[Extracted records]
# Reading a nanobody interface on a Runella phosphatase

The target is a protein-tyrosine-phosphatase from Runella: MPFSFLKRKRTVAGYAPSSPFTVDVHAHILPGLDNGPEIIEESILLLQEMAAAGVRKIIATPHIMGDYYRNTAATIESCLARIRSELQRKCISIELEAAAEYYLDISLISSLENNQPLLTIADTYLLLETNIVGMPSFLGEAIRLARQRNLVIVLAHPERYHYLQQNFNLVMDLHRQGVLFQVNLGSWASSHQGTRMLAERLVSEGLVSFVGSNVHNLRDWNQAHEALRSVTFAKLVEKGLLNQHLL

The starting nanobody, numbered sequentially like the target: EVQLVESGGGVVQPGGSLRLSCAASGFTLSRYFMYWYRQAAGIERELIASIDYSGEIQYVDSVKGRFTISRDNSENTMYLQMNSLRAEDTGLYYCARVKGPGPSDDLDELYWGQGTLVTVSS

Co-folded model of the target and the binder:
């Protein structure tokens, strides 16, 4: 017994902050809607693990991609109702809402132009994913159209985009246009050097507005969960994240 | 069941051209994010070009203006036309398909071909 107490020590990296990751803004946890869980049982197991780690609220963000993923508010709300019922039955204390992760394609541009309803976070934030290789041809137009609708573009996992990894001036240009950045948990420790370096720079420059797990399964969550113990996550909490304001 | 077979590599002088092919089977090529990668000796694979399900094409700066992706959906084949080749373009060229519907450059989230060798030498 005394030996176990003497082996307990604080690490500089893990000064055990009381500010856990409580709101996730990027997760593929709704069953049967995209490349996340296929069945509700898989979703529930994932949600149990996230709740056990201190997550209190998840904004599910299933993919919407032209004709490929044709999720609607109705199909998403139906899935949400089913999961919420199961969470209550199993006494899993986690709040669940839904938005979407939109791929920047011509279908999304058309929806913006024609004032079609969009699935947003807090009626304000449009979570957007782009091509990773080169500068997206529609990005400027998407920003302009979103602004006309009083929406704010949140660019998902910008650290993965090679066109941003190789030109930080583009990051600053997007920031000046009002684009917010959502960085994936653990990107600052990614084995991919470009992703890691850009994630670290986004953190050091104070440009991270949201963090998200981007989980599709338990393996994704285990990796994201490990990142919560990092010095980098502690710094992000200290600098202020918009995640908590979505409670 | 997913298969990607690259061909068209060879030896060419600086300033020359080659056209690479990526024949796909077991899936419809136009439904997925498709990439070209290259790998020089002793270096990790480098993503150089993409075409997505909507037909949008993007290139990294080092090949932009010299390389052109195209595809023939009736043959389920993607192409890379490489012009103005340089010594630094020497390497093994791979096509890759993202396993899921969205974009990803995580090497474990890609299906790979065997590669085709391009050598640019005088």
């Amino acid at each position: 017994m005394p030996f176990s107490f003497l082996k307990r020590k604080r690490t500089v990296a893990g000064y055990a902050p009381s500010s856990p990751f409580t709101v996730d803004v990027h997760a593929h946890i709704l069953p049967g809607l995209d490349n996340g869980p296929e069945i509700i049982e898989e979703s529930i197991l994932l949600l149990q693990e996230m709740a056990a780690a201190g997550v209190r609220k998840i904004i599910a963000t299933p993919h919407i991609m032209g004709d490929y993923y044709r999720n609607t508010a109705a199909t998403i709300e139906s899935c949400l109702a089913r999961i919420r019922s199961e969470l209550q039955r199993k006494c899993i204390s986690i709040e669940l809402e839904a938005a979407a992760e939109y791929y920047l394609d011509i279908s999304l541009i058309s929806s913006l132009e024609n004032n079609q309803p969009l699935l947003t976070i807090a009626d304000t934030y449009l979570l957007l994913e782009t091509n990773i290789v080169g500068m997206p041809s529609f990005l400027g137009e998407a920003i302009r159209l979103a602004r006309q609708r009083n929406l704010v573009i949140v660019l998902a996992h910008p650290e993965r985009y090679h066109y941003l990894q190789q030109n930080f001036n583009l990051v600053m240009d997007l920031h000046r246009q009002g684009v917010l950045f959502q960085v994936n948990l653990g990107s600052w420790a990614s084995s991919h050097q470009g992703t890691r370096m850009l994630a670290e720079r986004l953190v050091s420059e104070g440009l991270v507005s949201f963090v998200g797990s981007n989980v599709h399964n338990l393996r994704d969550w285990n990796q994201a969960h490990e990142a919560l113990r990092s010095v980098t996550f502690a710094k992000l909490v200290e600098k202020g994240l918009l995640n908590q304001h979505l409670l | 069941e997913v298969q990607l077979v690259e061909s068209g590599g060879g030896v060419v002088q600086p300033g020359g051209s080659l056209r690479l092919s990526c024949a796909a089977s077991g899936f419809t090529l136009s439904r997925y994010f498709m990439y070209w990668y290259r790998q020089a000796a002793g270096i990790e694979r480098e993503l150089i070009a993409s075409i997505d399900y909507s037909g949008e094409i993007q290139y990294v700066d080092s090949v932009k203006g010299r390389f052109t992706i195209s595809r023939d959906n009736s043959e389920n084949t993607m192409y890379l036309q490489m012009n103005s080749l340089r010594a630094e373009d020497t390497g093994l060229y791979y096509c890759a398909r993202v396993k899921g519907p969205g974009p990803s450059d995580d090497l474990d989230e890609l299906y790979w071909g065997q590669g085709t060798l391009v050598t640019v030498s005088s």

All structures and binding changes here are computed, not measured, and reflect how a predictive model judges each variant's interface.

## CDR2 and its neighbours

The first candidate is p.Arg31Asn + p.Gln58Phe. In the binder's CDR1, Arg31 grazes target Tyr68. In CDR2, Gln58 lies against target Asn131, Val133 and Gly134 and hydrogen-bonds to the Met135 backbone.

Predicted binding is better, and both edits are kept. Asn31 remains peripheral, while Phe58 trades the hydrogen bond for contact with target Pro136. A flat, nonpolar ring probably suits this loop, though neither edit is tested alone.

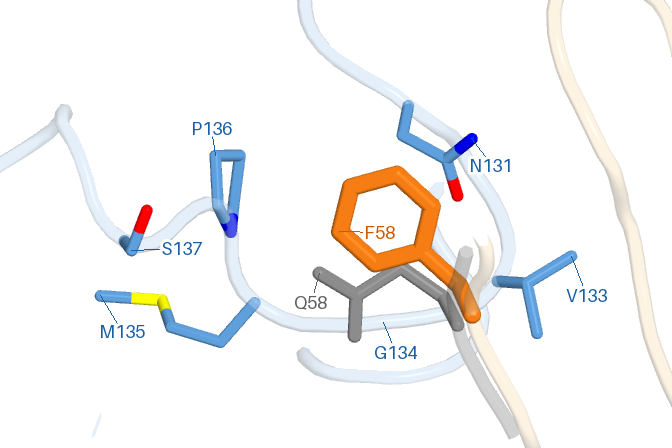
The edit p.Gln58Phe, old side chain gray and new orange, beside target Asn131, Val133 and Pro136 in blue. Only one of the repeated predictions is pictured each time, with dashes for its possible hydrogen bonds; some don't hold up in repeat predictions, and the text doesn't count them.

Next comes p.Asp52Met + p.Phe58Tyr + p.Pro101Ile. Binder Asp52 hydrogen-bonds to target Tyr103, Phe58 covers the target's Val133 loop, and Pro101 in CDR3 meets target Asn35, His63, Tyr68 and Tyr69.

What is being asked:
A word-for-word copy of the records is required. Leave out every picture.

Exercise response:
# Reading a nanobody interface on a Runella phosphatase

The target is a protein-tyrosine-phosphatase from Runella: MPFSFLKRKRTVAGYAPSSPFTVDVHAHILPGLDNGPEIIEESILLLQEMAAAGVRKIIATPHIMGDYYRNTAATIESCLARIRSELQRKCISIELEAAAEYYLDISLISSLENNQPLLTIADTYLLLETNIVGMPSFLGEAIRLARQRNLVIVLAHPERYHYLQQNFNLVMDLHRQGVLFQVNLGSWASSHQGTRMLAERLVSEGLVSFVGSNVHNLRDWNQAHEALRSVTFAKLVEKGLLNQHLL

The starting nanobody, numbered sequentially like the target: EVQLVESGGGVVQPGGSLRLSCAASGFTLSRYFMYWYRQAAGIERELIASIDYSGEIQYVDSVKGRFTISRDNSENTMYLQMNSLRAEDTGLYYCARVKGPGPSDDLDELYWGQGTLVTVSS

Co-folded model of the target and the binder:
């Protein structure tokens, strides 16, 4: 017994902050809607693990991609109702809402132009994913159209985009246009050097507005969960994240 | 069941051209994010070009203006036309398909071909 107490020590990296990751803004946890869980049982197991780690609220963000993923508010709300019922039955204390992760394609541009309803976070934030290789041809137009609708573009996992990894001036240009950045948990420790370096720079420059797990399964969550113990996550909490304001 | 077979590599002088092919089977090529990668000796694979399900094409700066992706959906084949080749373009060229519907450059989230060798030498 005394030996176990003497082996307990604080690490500089893990000064055990009381500010856990409580709101996730990027997760593929709704069953049967995209490349996340296929069945509700898989979703529930994932949600149990996230709740056990201190997550209190998840904004599910299933993919919407032209004709490929044709999720609607109705199909998403139906899935949400089913999961919420199961969470209550199993006494899993986690709040669940839904938005979407939109791929920047011509279908999304058309929806913006024609004032079609969009699935947003807090009626304000449009979570957007782009091509990773080169500068997206529609990005400027998407920003302009979103602004006309009083929406704010949140660019998902910008650290993965090679066109941003190789030109930080583009990051600053997007920031000046009002684009917010959502960085994936653990990107600052990614084995991919470009992703890691850009994630670290986004953190050091104070440009991270949201963090998200981007989980599709338990393996994704285990990796994201490990990142919560990092010095980098502690710094992000200290600098202020918009995640908590979505409670 | 997913298969990607690259061909068209060879030896060419600086300033020359080659056209690479990526024949796909077991899936419809136009439904997925498709990439070209290259790998020089002793270096990790480098993503150089993409075409997505909507037909949008993007290139990294080092090949932009010299390389052109195209595809023939009736043959389920993607192409890379490489012009103005340089010594630094020497390497093994791979096509890759993202396993899921969205974009990803995580090497474990890609299906790979065997590669085709391009050598640019005088």
């Amino acid at each position: 017994m005394p030996f176990s107490f003497l082996k307990r020590k604080r690490t500089v990296a893990g000064y055990a902050p009381s500010s856990p990751f409580t709101v996730d803004v990027h997760a593929h946890i709704l069953p049967g809607l995209d490349n996340g869980p296929e069945i509700i049982e898989e979703s529930i197991l994932l949600l149990q693990e996230m709740a056990a780690a201190g997550v209190r609220k998840i904004i599910a963000t299933p993919h919407i991609m032209g004709d490929y993923y044709r999720n609607t508010a109705a199909t998403i709300e139906s899935c949400l109702a089913r999961i919420r019922s199961e969470l209550q039955r199993k006494c899993i204390s986690i709040e669940l809402e839904a938005a979407a992760e939109y791929y920047l394609d011509i279908s999304l541009i058309s929806s913006l132009e024609n004032n079609q309803p969009l699935l947003t976070i807090a009626d304000t934030y449009l979570l957007l994913e782009t091509n990773i290789v080169g500068m997206p041809s529609f990005l400027g137009e998407a920003i302009r159209l979103a602004r006309q609708r009083n929406l704010v573009i949140v660019l998902a996992h910008p650290e993965r985009y090679h066109y941003l990894q190789q030109n930080f001036n583009l990051v600053m240009d997007l920031h000046r246009q009002g684009v917010l950045f959502q960085v994936n948990l653990g990107s600052w420790a990614s084995s991919h050097q470009g992703t890691r370096m850009l994630a670290e720079r986004l953190v050091s420059e104070g440009l991270v507005s949201f963090v998200g797990s981007n989980v599709h399964n338990l393996r994704d969550w285990n990796q994201a969960h490990e990142a919560l113990r990092s010095v980098t996550f502690a710094k992000l909490v200290e600098k202020g994240l918009l995640n908590q304001h979505l409670l | 069941e997913v298969q990607l077979v690259e061909s068209g590599g060879g030896v060419v002088q600086p300033g020359g051209s080659l056209r690479l092919s990526c024949a796909a089977s077991g899936f419809t090529l136009s439904r997925y994010f498709m990439y070209w990668y290259r790998q020089a000796a002793g270096i990790e694979r480098e993503l150089i070009a993409s075409i997505d399900y909507s037909g949008e094409i993007q290139y990294v700066d080092s090949v932009k203006g010299r390389f052109t992706i195209s595809r023939d959906n009736s043959e389920n084949t993607m192409y890379l036309q490489m012009n103005s080749l340089r010594a630094e373009d020497t390497g093994l060229y791979y096509c890759a398909r993202v396993k899921g519907p969205g974009p990803s450059d995580d090497l474990d989230e890609l299906y790979w071909g065997q590669g085709t060798l391009v050598t640019v030498s005088s």

All structures and binding changes here are computed, not measured, and reflect how a predictive model judges each variant's interface.

## CDR2 and its neighbours

The first candidate is p.Arg31Asn + p.Gln58Phe. In the binder's CDR1, Arg31 grazes target Tyr68. In CDR2, Gln58 lies against target Asn131, Val133 and Gly134 and hydrogen-bonds to the Met135 backbone.

Predicted binding is better, and both edits are kept. Asn31 remains peripheral, while Phe58 trades the hydrogen bond for contact with target Pro136. A flat, nonpolar ring probably suits this loop, though neither edit is tested alone.

The edit p.Gln58Phe, old side chain gray and new orange, beside target Asn131, Val133 and Pro136 in blue. Only one of the repeated predictions is pictured each time, with dashes for its possible hydrogen bonds; some don't hold up in repeat predictions, and the text doesn't count them.

Next comes p.Asp52Met + p.Phe58Tyr + p.Pro101Ile. Binder Asp52 hydrogen-bonds to target Tyr103, Phe58 covers the target's Val133 loop, and Pro101 in CDR3 meets target Asn35, His63, Tyr68 and Tyr69.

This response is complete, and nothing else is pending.